Until now, France Libertés has been one of very few pro-Sahara groups publicly criticising Polisario for its continued holding and maltreatment of Moroccan prisoners of war. Another has been the Norwegian Support Committee for Western Sahara.

Ronny Hansen from the Norwegian Committee confirmed to afrol News that the French report had caused strong reactions in the international solidarity movement, among Sahrawis in the camps and in the occupied territory, as well as Polisario cadres. "Many in the movement however have great difficulties believing in the truthfulness of the report since it so totally contradicts the image they have formed so far," he adds.

- This issue is serious, not acceptable and cannot be ignored, said Mr Hansen. "We will discuss this with Polisario in the same way that we denounce human rights violations done by Moroccan authorities." The Norwegian Committee's coordinator does not hide his disappointment with Polisario, which he has been working closely with during years.

He says the Norwegian Committee for years has been lobbying the Polisario leadership for the release of all Moroccan prisoners of war, to no avail. Mr Hansen however adds that the reason for this lobbying had been a general humanitarian consideration and a need to respect international law on prisoners of war. He emphasises that the tales of torture and maltreatment in the French report were not known to him before and doubts they were known to other pro-Sahara solidarity workers.

- There should be no doubt about it; the prisoners must be set free as soon as possible, adds Mr Hansen. "That was clear already before the latest report and we have a basic confidence in France Libertés and their integrity. If only half of this report is true, it becomes very problematic for us to continue our cooperation with Polisario." He however emphasises Polisario first must get a chance to respond to the charges "before a final judgement is passed."

Meanwhile, the Committee would "remain cautious in dealing with them" [Polisario], adds Mr Hansen, emphasising that human rights issues always have been key to the Norwegian activists. The Committee has led successful pro-Sahara actions focusing on ethics. Further, he urges that France Libertés' demands are met - in particular that the accusation are properly investigated and that those guilty of torture or ill-treatments are punished.

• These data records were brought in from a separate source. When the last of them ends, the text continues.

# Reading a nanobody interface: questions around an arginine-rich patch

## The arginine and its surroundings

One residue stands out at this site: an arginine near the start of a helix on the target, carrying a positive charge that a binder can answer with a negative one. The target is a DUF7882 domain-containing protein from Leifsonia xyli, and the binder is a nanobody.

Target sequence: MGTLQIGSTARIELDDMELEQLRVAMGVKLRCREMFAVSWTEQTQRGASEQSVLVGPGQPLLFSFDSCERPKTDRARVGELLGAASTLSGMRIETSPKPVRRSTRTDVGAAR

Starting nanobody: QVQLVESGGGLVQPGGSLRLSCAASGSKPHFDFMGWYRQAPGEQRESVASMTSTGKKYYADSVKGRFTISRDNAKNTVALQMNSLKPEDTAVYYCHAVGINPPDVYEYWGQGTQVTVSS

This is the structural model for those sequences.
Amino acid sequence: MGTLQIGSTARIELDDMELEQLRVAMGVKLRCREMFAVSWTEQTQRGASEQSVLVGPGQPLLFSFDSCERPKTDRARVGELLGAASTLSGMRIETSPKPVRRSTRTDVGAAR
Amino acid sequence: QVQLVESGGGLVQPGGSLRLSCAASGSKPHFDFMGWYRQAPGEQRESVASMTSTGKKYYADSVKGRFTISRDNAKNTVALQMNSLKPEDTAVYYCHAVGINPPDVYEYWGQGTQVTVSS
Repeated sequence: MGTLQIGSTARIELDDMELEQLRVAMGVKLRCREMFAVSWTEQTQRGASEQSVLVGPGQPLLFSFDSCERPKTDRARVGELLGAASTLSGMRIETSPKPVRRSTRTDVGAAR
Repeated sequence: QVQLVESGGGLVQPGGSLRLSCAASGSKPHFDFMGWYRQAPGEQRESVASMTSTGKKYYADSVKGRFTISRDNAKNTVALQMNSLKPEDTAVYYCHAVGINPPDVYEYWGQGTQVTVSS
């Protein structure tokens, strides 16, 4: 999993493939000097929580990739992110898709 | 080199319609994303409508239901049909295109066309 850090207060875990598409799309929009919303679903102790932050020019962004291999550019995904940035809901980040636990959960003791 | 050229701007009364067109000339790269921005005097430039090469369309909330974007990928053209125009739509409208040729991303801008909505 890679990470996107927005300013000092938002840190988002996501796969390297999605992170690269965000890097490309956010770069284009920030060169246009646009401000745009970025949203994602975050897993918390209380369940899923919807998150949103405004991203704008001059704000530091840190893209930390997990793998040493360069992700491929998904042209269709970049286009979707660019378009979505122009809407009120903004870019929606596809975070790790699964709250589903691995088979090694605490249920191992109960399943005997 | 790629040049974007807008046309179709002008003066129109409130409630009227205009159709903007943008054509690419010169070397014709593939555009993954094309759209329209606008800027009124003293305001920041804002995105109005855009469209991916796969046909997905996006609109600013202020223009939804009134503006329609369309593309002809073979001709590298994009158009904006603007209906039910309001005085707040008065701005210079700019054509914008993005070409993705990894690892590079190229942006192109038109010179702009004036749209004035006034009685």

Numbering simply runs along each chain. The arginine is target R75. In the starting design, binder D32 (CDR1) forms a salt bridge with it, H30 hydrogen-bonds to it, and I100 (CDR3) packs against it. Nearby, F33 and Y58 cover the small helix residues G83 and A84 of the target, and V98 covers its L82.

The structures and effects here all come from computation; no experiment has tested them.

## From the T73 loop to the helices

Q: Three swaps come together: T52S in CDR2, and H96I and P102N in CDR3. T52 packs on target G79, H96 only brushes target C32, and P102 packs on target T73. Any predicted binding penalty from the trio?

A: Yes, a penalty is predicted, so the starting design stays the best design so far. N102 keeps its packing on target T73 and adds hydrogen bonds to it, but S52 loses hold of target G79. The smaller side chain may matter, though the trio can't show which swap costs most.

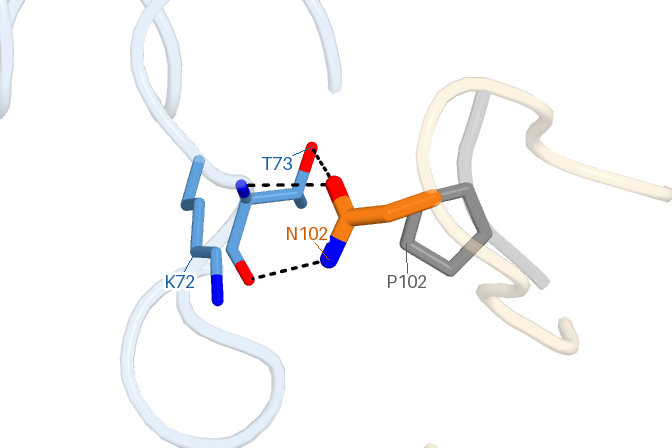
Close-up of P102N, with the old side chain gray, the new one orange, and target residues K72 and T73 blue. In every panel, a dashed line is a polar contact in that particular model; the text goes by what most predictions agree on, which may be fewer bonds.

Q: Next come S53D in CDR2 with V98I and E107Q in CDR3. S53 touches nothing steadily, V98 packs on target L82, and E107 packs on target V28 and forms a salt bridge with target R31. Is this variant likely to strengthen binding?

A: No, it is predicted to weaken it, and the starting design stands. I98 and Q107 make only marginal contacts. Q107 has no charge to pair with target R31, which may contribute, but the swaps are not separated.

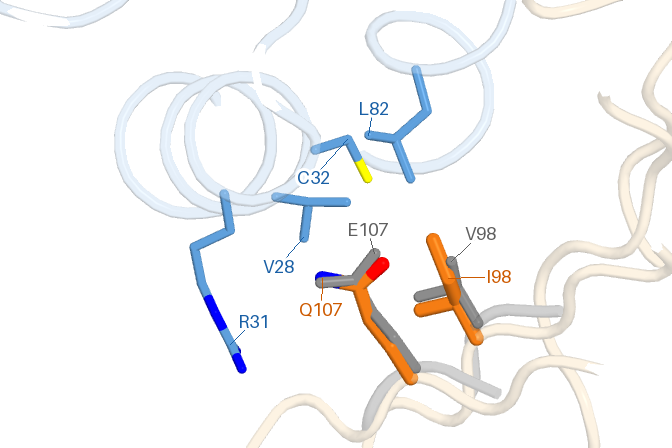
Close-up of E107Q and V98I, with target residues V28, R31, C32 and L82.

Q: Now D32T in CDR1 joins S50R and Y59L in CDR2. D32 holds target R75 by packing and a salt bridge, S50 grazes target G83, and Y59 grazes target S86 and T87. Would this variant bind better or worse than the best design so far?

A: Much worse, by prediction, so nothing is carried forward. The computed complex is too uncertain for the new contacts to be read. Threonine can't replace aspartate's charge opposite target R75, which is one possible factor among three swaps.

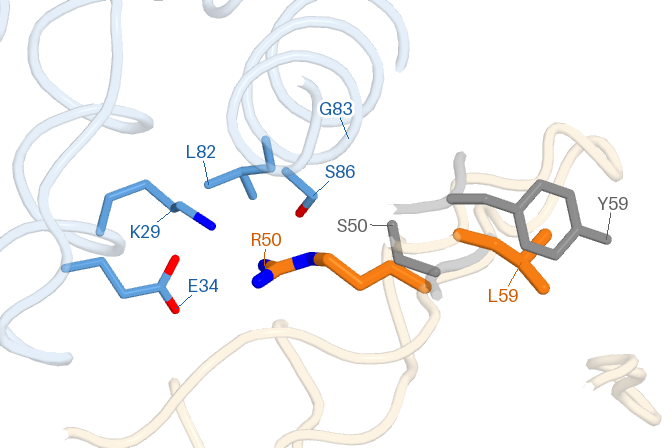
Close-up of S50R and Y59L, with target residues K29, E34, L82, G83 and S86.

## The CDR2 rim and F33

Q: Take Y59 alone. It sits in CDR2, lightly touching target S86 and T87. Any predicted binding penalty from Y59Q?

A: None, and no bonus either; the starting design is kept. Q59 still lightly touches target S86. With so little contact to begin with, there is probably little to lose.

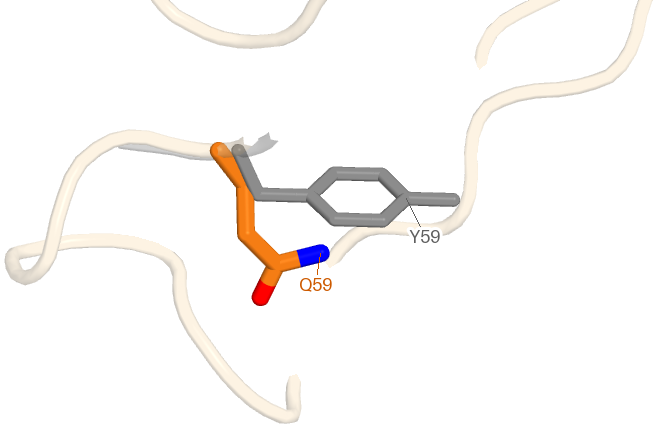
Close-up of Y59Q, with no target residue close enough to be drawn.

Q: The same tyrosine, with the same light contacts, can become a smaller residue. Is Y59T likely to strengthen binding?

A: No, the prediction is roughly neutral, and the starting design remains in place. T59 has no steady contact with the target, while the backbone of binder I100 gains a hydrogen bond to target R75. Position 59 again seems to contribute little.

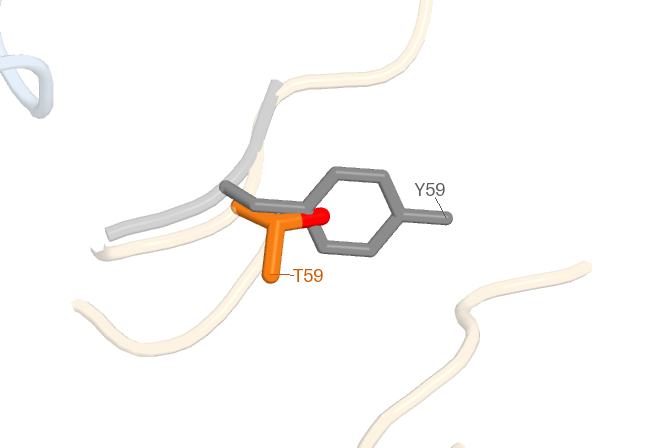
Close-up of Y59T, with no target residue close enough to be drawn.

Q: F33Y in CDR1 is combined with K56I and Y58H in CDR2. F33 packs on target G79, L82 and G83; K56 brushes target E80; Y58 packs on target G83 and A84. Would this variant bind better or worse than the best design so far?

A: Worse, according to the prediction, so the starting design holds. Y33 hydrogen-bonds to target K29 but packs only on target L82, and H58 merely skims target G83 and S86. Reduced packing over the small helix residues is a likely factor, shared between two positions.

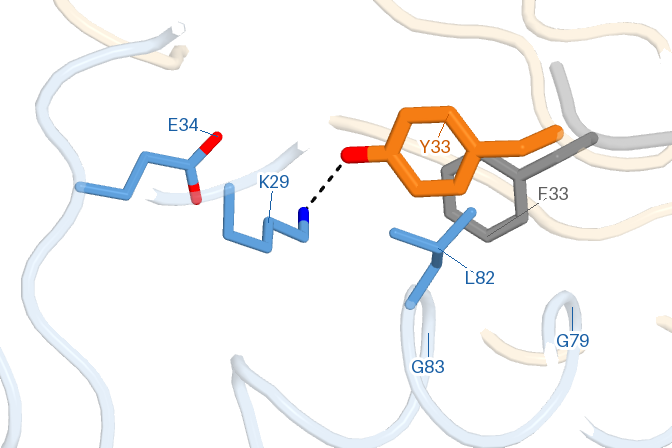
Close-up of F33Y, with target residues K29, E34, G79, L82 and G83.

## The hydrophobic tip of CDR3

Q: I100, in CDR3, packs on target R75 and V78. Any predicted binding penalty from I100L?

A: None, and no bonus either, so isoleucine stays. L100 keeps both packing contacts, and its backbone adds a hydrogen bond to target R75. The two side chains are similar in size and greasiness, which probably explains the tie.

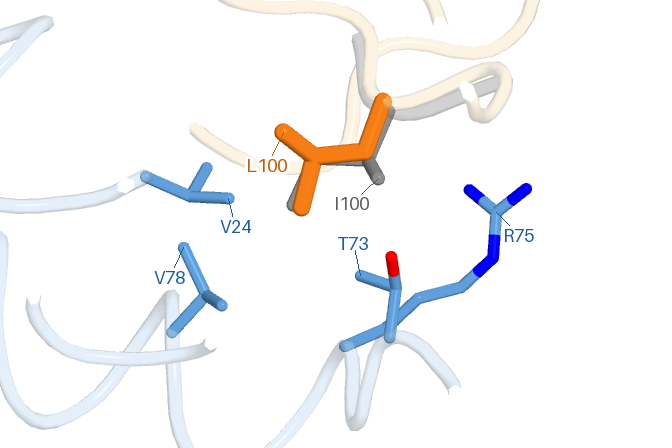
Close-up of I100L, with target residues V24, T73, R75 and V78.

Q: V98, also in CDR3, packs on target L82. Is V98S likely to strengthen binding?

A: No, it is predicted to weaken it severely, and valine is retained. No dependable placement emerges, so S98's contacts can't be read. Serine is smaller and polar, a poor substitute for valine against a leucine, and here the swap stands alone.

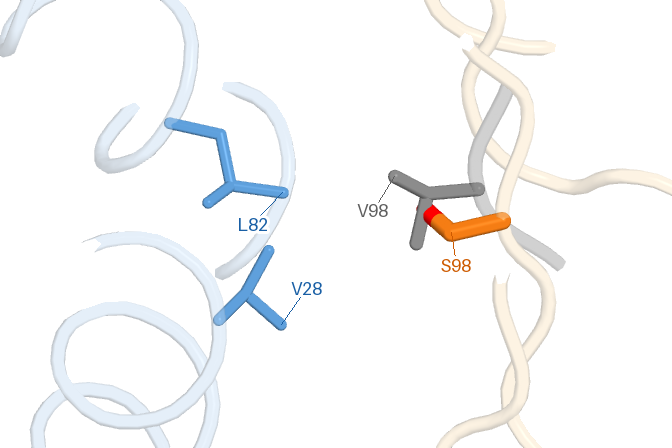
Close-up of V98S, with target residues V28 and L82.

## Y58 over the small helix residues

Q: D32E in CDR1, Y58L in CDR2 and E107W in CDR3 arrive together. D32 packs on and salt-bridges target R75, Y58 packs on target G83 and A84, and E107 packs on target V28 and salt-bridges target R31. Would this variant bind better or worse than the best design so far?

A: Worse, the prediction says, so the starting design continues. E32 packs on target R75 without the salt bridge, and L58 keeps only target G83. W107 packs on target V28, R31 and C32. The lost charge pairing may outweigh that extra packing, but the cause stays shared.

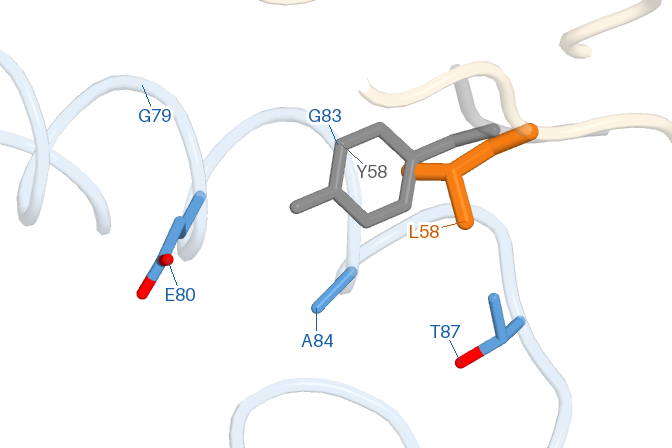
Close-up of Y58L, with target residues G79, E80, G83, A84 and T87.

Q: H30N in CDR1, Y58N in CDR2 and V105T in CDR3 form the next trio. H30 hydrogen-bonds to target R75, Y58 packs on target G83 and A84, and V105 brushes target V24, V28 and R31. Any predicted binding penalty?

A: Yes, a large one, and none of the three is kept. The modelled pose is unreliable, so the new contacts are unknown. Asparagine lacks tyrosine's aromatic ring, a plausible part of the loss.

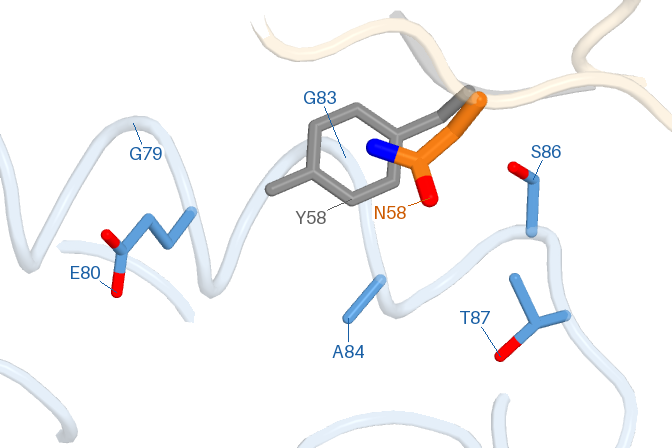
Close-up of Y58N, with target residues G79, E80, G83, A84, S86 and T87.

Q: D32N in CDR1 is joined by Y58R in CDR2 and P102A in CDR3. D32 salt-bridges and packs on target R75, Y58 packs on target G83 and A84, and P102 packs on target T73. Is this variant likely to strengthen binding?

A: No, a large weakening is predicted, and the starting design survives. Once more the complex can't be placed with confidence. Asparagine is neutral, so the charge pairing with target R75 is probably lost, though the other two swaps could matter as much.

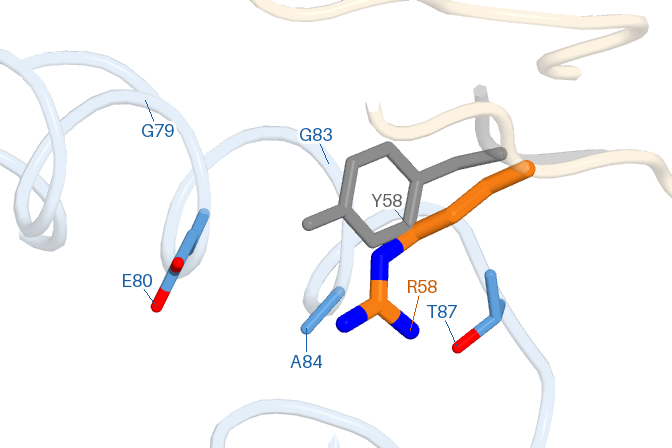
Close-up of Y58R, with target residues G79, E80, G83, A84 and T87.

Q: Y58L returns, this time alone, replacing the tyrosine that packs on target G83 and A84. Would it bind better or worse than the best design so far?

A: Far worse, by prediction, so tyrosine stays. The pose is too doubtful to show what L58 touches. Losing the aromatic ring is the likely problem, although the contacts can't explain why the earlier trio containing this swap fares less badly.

Similar reactions have been registered in the Moroccan-occupied territory. Here, large numbers of Sahrawis have spent time or are still in Moroccan prisons for the sake of their opinions. An unknown number of Sahrawi prisoners of war are in Moroccan prisons - if they have not been executed - without any knowledge of their whereabouts for decades.

Prominent Sahrawi dissidents, who have spent years in inhumane conditions in Moroccan prisons, have expressed their shock over the France Libertés inquiry in the international press. They want their Moroccan "colleagues" in the camps set free and they do not want to be associated with Polisario if the methods described in the inquiry are found to be true.

Within the Polisario, however, the French report has found mixed reactions. Several officials downplay the report as French-Moroccan propaganda; Paris supports Morocco in the Western Sahara conflict. Others, respecting the well-known integrity of France Libertés, criticise the many alleged factual errors in the report and promise a thorough and sober answer when the document has been properly studied.

A growing group of younger Polisario officials however wants to find a permanent solution to the problem - the release of all prisoners of war from the camps. Most Sahrawis however are frustrated by the large attention given to the Moroccan prisoners while they themselves have lived in exile for an even longer time. The perception that this argument is only an excuse and that Polisario needs to demonstrate its respect of human rights is however spreading.